▶ **What is being asked**:
Look through the data below and, wherever a line carries the word "bonds", please copy that line.
[[ Extracted records open ]]
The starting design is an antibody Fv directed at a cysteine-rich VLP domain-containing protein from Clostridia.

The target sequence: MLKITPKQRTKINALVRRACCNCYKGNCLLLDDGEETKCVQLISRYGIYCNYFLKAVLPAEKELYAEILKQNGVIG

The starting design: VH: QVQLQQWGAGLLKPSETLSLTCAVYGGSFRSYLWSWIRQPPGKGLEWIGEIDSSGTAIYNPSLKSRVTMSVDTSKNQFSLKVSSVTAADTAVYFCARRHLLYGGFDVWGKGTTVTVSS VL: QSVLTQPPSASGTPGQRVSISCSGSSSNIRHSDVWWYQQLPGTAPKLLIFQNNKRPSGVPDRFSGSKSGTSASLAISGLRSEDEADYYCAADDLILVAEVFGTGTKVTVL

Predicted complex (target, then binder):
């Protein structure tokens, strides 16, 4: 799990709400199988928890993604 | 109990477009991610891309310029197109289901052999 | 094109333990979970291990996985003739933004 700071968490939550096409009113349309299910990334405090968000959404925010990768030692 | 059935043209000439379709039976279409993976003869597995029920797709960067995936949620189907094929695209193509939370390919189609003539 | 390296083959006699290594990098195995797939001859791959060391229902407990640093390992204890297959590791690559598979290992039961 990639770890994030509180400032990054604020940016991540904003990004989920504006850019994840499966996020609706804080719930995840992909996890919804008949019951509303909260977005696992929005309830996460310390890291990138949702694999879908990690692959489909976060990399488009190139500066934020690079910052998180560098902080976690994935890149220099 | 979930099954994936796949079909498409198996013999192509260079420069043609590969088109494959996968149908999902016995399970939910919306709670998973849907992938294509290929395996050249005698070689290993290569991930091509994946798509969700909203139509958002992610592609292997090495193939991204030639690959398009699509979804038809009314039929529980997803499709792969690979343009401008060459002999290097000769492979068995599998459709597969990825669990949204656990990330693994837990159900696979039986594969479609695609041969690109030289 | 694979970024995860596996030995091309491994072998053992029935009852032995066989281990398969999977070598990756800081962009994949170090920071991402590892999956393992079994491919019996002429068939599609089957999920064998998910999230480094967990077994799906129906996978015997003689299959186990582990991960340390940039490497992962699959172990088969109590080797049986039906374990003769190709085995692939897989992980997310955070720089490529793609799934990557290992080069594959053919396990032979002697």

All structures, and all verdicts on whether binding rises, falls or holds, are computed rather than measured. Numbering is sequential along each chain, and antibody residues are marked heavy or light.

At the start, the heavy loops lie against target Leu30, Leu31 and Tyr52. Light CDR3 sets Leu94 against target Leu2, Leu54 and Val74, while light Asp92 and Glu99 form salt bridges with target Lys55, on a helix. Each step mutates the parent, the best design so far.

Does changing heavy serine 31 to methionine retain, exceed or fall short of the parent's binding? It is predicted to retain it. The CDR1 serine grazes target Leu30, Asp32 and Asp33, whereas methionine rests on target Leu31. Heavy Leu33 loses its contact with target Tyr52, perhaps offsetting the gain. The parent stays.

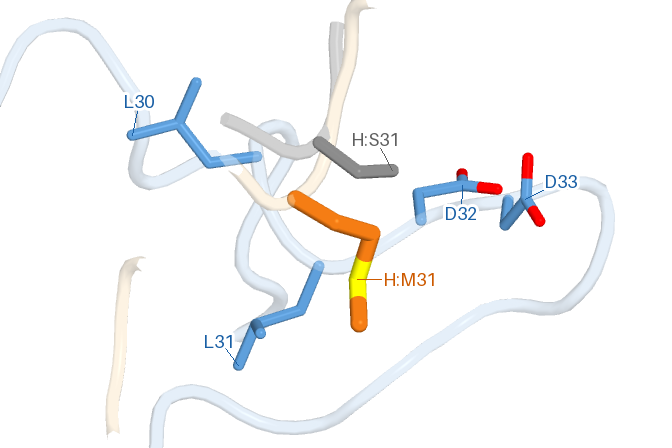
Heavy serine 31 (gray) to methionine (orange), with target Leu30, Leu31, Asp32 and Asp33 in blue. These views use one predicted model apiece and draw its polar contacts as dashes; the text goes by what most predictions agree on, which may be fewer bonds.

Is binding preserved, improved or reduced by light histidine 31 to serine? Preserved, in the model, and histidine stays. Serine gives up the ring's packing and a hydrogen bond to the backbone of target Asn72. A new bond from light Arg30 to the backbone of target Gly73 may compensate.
[[ Extracted records closed ]]
[[ Extracted records open ]]
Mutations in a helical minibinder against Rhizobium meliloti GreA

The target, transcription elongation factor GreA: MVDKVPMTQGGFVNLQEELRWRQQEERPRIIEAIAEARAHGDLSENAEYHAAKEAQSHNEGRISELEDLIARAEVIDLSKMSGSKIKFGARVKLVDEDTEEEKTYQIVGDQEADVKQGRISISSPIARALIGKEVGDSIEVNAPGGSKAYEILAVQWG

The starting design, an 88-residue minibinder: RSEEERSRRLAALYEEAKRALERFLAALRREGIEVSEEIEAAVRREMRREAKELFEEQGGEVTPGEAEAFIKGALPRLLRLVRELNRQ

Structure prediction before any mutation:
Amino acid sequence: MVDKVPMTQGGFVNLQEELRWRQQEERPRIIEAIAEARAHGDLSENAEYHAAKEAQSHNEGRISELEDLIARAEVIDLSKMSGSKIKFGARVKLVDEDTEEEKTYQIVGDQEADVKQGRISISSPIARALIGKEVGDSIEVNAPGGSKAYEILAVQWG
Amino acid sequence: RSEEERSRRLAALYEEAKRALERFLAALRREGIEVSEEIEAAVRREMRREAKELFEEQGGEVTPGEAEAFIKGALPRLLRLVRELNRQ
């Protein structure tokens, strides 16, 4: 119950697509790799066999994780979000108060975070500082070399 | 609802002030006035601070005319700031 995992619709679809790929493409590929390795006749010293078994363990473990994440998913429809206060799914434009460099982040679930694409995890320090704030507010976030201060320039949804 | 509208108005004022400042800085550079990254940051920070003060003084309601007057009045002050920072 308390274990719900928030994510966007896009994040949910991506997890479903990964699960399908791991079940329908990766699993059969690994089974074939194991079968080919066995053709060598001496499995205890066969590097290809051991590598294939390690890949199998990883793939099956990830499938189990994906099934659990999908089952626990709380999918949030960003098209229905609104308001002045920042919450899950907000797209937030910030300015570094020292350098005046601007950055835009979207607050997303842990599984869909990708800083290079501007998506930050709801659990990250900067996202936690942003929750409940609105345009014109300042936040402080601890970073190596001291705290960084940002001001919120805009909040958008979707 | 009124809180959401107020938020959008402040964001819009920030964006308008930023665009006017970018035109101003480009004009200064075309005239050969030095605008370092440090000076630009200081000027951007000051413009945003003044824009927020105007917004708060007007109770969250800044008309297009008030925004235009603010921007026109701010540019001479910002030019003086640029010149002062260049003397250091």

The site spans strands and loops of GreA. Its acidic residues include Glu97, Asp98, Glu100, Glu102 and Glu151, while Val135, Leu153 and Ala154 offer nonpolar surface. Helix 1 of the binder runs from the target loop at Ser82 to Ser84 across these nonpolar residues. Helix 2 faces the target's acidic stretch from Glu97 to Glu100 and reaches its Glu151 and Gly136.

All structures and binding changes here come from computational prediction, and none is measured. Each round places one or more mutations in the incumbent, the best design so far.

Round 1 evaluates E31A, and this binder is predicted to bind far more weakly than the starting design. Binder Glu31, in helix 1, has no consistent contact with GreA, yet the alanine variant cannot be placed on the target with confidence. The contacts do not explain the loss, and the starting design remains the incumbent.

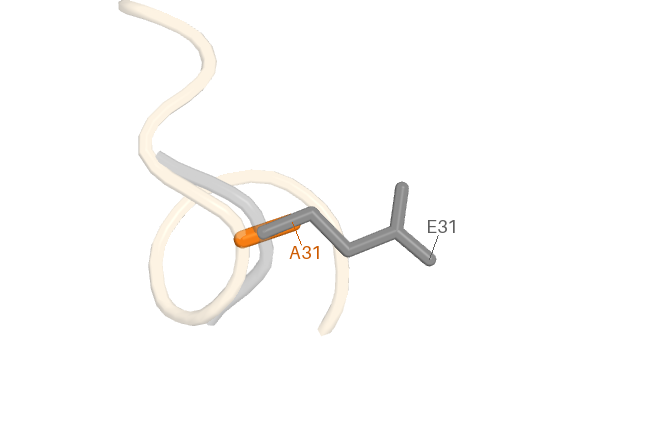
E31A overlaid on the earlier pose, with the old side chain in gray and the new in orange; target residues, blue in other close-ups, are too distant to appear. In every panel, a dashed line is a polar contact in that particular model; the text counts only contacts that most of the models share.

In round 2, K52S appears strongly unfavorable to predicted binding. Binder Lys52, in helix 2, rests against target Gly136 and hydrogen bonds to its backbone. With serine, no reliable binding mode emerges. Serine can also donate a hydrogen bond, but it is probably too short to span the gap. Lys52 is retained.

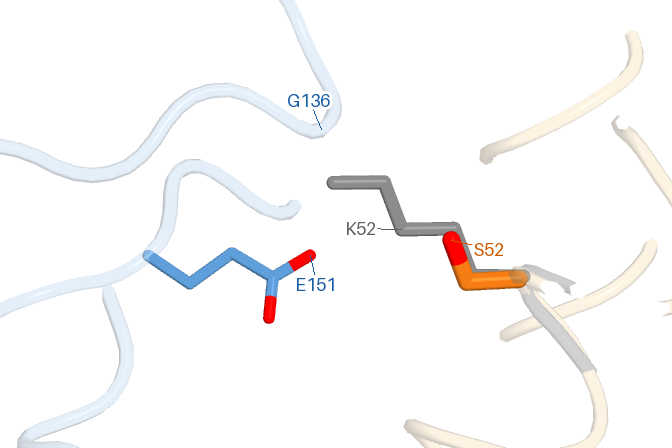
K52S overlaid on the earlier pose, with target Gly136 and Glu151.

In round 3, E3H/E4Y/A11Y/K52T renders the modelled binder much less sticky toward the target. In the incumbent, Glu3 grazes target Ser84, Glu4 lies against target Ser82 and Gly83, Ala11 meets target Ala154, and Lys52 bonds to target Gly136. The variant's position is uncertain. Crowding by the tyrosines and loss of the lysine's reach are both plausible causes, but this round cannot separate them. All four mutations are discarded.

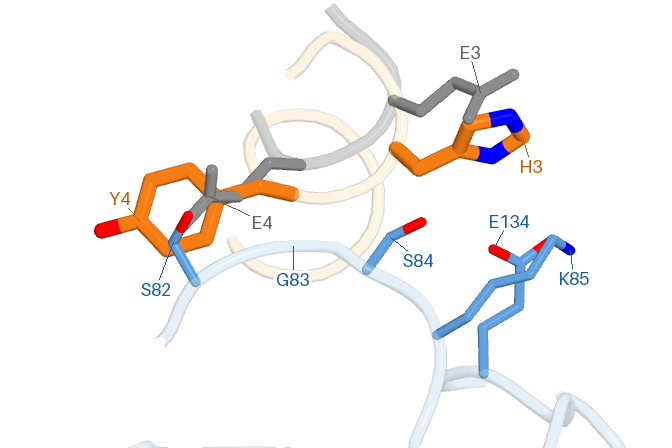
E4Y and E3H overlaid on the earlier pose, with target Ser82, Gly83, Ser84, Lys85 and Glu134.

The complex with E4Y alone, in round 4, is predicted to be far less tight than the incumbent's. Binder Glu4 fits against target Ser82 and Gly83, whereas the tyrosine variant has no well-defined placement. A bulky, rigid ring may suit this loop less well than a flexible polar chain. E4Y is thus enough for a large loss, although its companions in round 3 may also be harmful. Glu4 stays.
[[ Extracted records closed ]]
▶ **Exercise solution**:
Heavy serine 31 (gray) to methionine (orange), with target Leu30, Leu31, Asp32 and Asp33 in blue. These views use one predicted model apiece and draw its polar contacts as dashes; the text goes by what most predictions agree on, which may be fewer bonds.
In round 2, K52S appears strongly unfavorable to predicted binding. Binder Lys52, in helix 2, rests against target Gly136 and hydrogen bonds to its backbone. With serine, no reliable binding mode emerges. Serine can also donate a hydrogen bond, but it is probably too short to span the gap. Lys52 is retained.
In round 3, E3H/E4Y/A11Y/K52T renders the modelled binder much less sticky toward the target. In the incumbent, Glu3 grazes target Ser84, Glu4 lies against target Ser82 and Gly83, Ala11 meets target Ala154, and Lys52 bonds to target Gly136. The variant's position is uncertain. Crowding by the tyrosines and loss of the lysine's reach are both plausible causes, but this round cannot separate them. All four mutations are discarded.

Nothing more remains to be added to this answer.